Redskins hire Bruce Allen as GM following resignation of Vinny Cerrato

The Redskins' executive vice-president of football operations steps down after the team starts the season with a 4-9 record.
By Barry Svrluga
Washington Post Staff Writer
Friday, December 18, 2009

Washington Redskins owner Daniel Snyder began a swift and dramatic overhaul of the way his team operates Thursday, naming Bruce Allen, the son of legendary Redskins coach George Allen, as the team's first general manager in 10 years and setting the stage for a possible new head coach and a much different management structure atop the franchise.

Snyder accepted the resignation of executive vice president of football operations Vinny Cerrato, a longtime confidante who was a controversial figure blamed by fans for many of the team's struggles but who Snyder referred to as a friend.

The transition in perhaps the franchise's most important position -- Allen will take the responsibility for shaping both the team's roster and the coaching staff -- took nearly everyone at the club's training facility in Ashburn by surprise, and involved only Snyder and a few of his closest advisers. Snyder said it was made for one reason: The Redskins are in the midst of another disappointing season, and he believed Cerrato was no longer fit for the job. Hiring Allen, a successful executive with the Oakland Raiders and then the Tampa Bay Buccaneers, brings "a proven winner," Snyder said at an afternoon news conference.

"Obviously, this has been a very difficult season, one that has disappointed everyone -- fans, ourselves," Snyder said. "It's been difficult. And when it gets to the point where we say, 'What do we need to do for the future?', you look at change, and that's what I decided to do."

Next up could be a coaching change. Cerrato strongly argued for the hiring of Jim Zorn, the current head coach whose tenure has been marred by poor offensive production and a 12-17 record, including 15 losses in the last 21 games. Although Snyder and Allen would not address the head coaching position Thursday -- "Jim Zorn is our coach," Allen said -- there are a number of marquee coaches available, including Mike Shanahan, who won two Super Bowls in Denver, and Jon Gruden, who won a Super Bowl in Tampa Bay and worked with Allen both with the Buccaneers and the Raiders.

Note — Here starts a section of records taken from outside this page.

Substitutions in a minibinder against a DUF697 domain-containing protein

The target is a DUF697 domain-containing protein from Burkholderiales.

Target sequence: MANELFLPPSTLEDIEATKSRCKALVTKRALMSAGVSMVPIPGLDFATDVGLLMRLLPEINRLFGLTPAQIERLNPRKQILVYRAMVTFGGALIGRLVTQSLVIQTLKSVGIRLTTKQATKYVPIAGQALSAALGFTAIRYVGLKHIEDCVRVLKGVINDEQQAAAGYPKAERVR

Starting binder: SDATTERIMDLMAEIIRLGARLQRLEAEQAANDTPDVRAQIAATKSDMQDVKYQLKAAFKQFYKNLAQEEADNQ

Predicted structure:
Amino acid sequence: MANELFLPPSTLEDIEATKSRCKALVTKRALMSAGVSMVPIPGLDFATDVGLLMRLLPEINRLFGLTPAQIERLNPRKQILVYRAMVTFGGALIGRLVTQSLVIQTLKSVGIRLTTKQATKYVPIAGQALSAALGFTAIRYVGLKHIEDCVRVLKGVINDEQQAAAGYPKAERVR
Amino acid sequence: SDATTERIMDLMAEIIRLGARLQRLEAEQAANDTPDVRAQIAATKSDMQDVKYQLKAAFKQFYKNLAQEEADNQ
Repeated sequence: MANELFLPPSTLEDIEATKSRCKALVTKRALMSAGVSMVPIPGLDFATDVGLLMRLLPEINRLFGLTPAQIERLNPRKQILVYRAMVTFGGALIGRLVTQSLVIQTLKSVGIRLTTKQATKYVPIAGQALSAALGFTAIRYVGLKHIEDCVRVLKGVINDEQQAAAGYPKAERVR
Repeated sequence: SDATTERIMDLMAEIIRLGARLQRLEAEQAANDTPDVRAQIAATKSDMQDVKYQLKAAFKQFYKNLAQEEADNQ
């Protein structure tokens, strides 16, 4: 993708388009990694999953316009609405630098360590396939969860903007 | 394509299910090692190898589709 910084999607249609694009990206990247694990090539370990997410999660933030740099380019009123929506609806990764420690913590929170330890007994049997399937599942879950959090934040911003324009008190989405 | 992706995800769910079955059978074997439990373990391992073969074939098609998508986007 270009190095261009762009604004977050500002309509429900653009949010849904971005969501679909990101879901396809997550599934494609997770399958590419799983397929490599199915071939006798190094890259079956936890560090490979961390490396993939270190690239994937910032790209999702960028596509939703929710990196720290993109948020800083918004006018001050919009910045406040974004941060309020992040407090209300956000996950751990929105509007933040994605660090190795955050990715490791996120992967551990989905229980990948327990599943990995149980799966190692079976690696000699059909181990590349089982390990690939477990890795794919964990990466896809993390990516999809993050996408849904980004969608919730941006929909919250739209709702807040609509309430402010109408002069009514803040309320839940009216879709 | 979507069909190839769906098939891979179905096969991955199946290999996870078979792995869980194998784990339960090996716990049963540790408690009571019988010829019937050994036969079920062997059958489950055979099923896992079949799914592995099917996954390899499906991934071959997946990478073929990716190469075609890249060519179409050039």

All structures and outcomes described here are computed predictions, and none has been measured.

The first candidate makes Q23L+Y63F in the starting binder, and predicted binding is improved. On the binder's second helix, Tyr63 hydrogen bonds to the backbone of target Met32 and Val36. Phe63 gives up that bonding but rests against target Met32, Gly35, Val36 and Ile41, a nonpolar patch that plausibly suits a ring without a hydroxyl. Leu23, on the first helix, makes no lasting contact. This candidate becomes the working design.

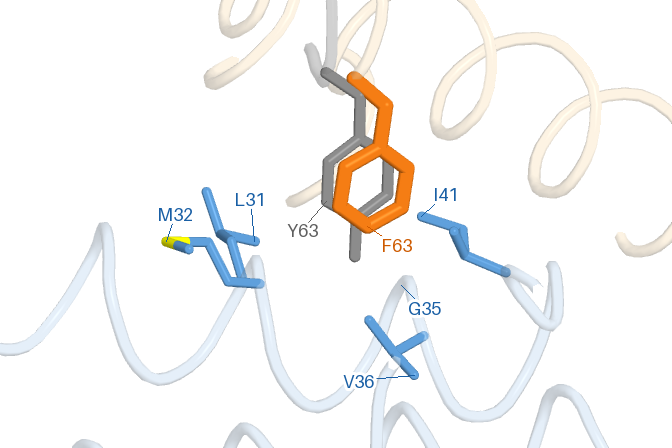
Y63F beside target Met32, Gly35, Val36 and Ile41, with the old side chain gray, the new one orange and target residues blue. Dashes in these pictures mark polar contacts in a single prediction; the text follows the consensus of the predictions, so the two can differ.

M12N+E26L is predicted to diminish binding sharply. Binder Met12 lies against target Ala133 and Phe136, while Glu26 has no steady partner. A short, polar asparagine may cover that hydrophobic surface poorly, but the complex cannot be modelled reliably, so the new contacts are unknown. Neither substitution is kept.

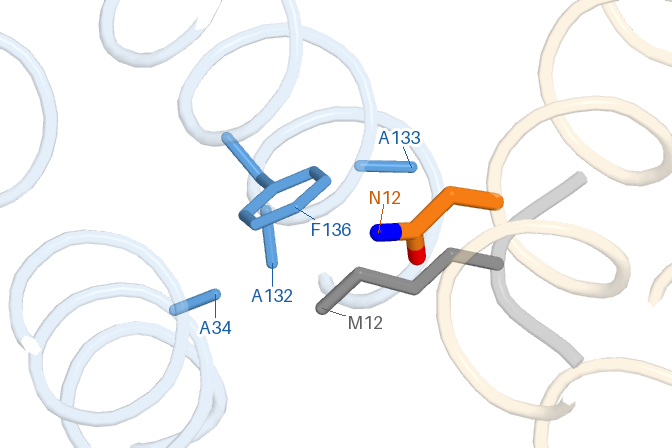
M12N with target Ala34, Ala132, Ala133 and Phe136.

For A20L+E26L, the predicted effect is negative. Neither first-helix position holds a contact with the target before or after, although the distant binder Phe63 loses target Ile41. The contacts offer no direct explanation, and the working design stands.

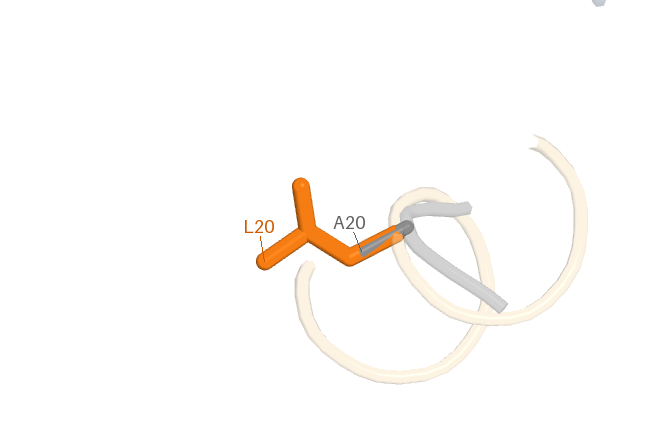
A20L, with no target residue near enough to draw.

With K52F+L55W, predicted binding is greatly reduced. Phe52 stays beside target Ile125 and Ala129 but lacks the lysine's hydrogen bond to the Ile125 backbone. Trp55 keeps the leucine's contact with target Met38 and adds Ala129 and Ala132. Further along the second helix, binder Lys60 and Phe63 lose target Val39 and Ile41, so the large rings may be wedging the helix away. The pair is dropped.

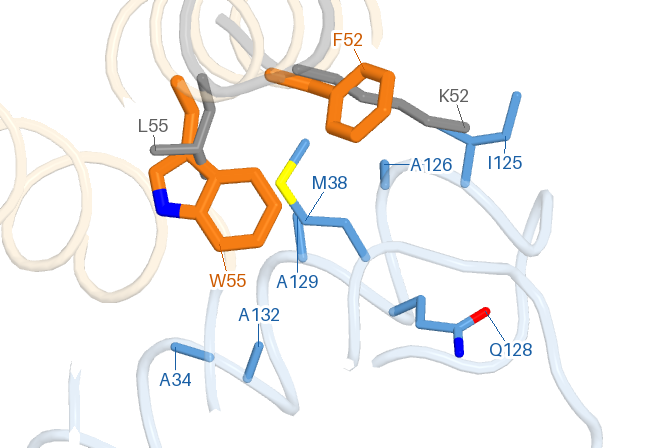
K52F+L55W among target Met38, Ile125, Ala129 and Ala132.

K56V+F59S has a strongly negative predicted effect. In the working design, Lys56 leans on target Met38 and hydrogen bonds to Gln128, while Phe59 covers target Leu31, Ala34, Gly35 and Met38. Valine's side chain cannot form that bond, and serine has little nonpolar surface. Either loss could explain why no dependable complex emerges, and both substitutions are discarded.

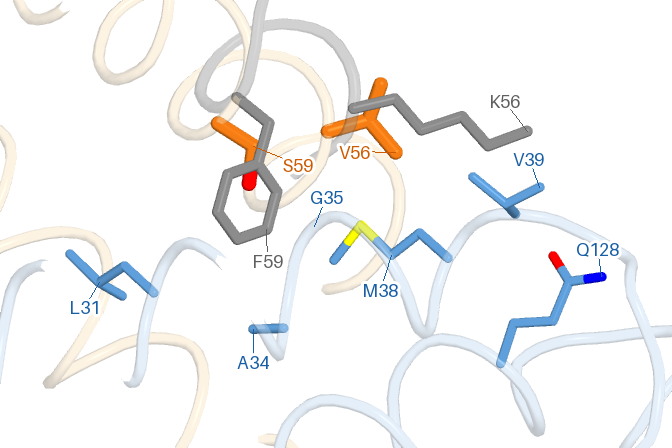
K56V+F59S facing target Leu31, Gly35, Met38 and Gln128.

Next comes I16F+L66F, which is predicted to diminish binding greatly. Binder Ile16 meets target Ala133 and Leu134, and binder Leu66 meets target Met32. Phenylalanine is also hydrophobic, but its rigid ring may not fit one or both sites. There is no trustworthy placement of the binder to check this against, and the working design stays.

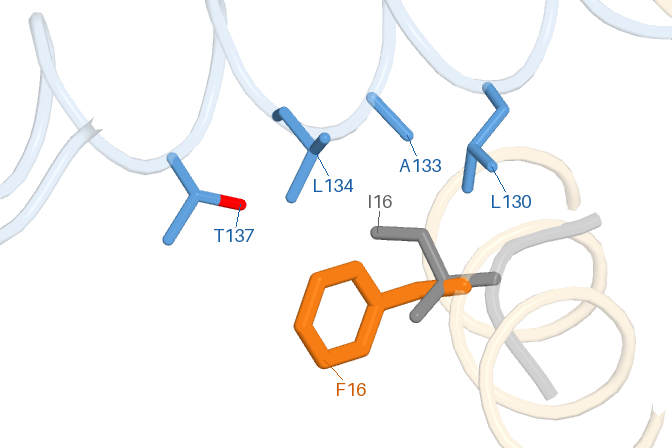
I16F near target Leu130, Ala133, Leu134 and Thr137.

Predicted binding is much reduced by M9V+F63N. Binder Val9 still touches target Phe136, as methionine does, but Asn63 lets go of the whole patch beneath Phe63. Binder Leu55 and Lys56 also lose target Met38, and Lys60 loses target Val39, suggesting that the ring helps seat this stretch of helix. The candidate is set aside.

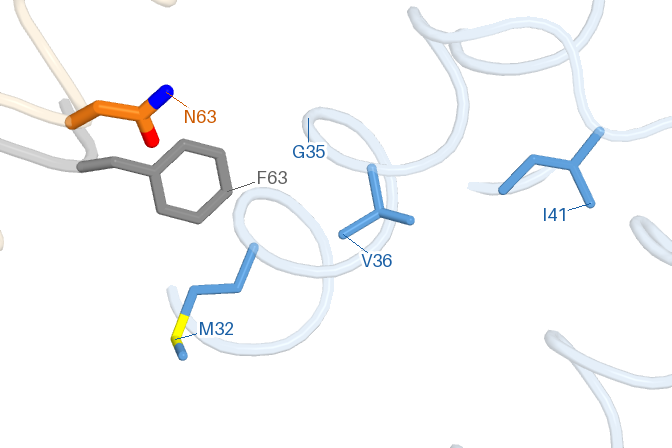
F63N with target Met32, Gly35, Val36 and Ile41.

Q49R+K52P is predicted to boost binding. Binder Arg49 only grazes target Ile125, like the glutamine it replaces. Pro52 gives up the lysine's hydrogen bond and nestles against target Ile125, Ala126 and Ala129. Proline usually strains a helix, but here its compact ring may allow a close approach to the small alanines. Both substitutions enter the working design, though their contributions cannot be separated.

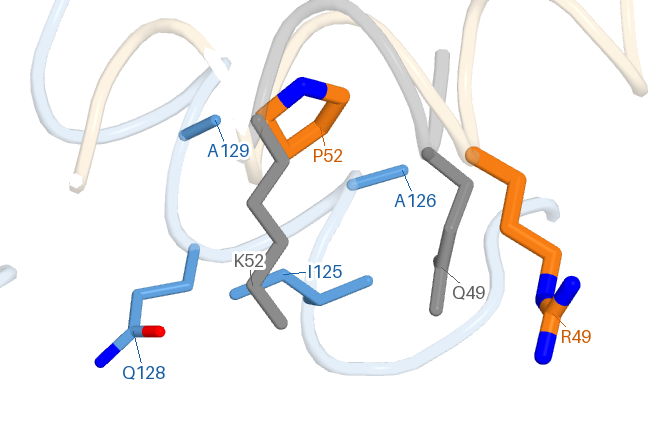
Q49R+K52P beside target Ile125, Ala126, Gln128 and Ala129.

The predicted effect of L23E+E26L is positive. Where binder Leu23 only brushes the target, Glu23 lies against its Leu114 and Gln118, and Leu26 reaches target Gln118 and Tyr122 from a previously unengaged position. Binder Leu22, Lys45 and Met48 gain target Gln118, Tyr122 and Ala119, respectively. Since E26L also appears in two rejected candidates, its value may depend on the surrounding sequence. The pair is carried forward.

Many in the Redskins organization said they believed Shanahan would be the most likely choice if a coaching change is made. Gruden recently signed a multiyear contract to continue as an analyst on ESPN's "Monday Night Football," and an ESPN executive said Thursday he expected Gruden would remain with the network.

The shakeup comes during a season in which the Redskins sit at 4-9, will miss the playoffs for the eighth time in 10 years, and have endured unprecedented fan unrest. The team was booed off FedEx Field following a narrow September victory over lowly St. Louis, and fans began angrily questioning the direction of the franchise on sports talk radio, Internet message boards and with signs and T-shirts -- many of them calling for Cerrato's dismissal -- at home games.

Though Allen said no more drastic changes would come before the final game of the season -- Jan. 3 at San Diego -- coaches privately worried about their job status in both the short- and long-term.

"What I'm going to do is work as hard as I possibly can -- not to try to save my job, but to continue to work the way we're working to bring a winner to this program," Zorn said after practice in preparation for Monday's game against the New York Giants. "That's really what I set out to do right from the beginning. And then I hope Bruce will observe."

Allen met with Zorn on Thursday morning, shortly after Zorn told his coaching staff that Cerrato was gone and that Allen was in.

Allen's record in Oakland and Tampa Bay was mixed. He won 10 division titles in the two stops, but he had a spotty record in the draft and with free agent signings. Still, he is simultaneously able to offer a link to the Redskins' more successful past and provide a new direction for the future. He spoke about the memories of his father, who led the Redskins to their first Super Bowl in 1973, and beamed about the franchise's traditions.

Allen said he had been talking to Snyder for "several weeks," though not all the conversations centered on the role for which he was hired; his title will be executive vice president/general manager. The hiring process was performed in almost complete secrecy, involving only the highest levels of the Redskins organization -- a group that includes Snyder, chief operating officer David Donovan and Karl Swanson, Snyder's chief public relations strategist.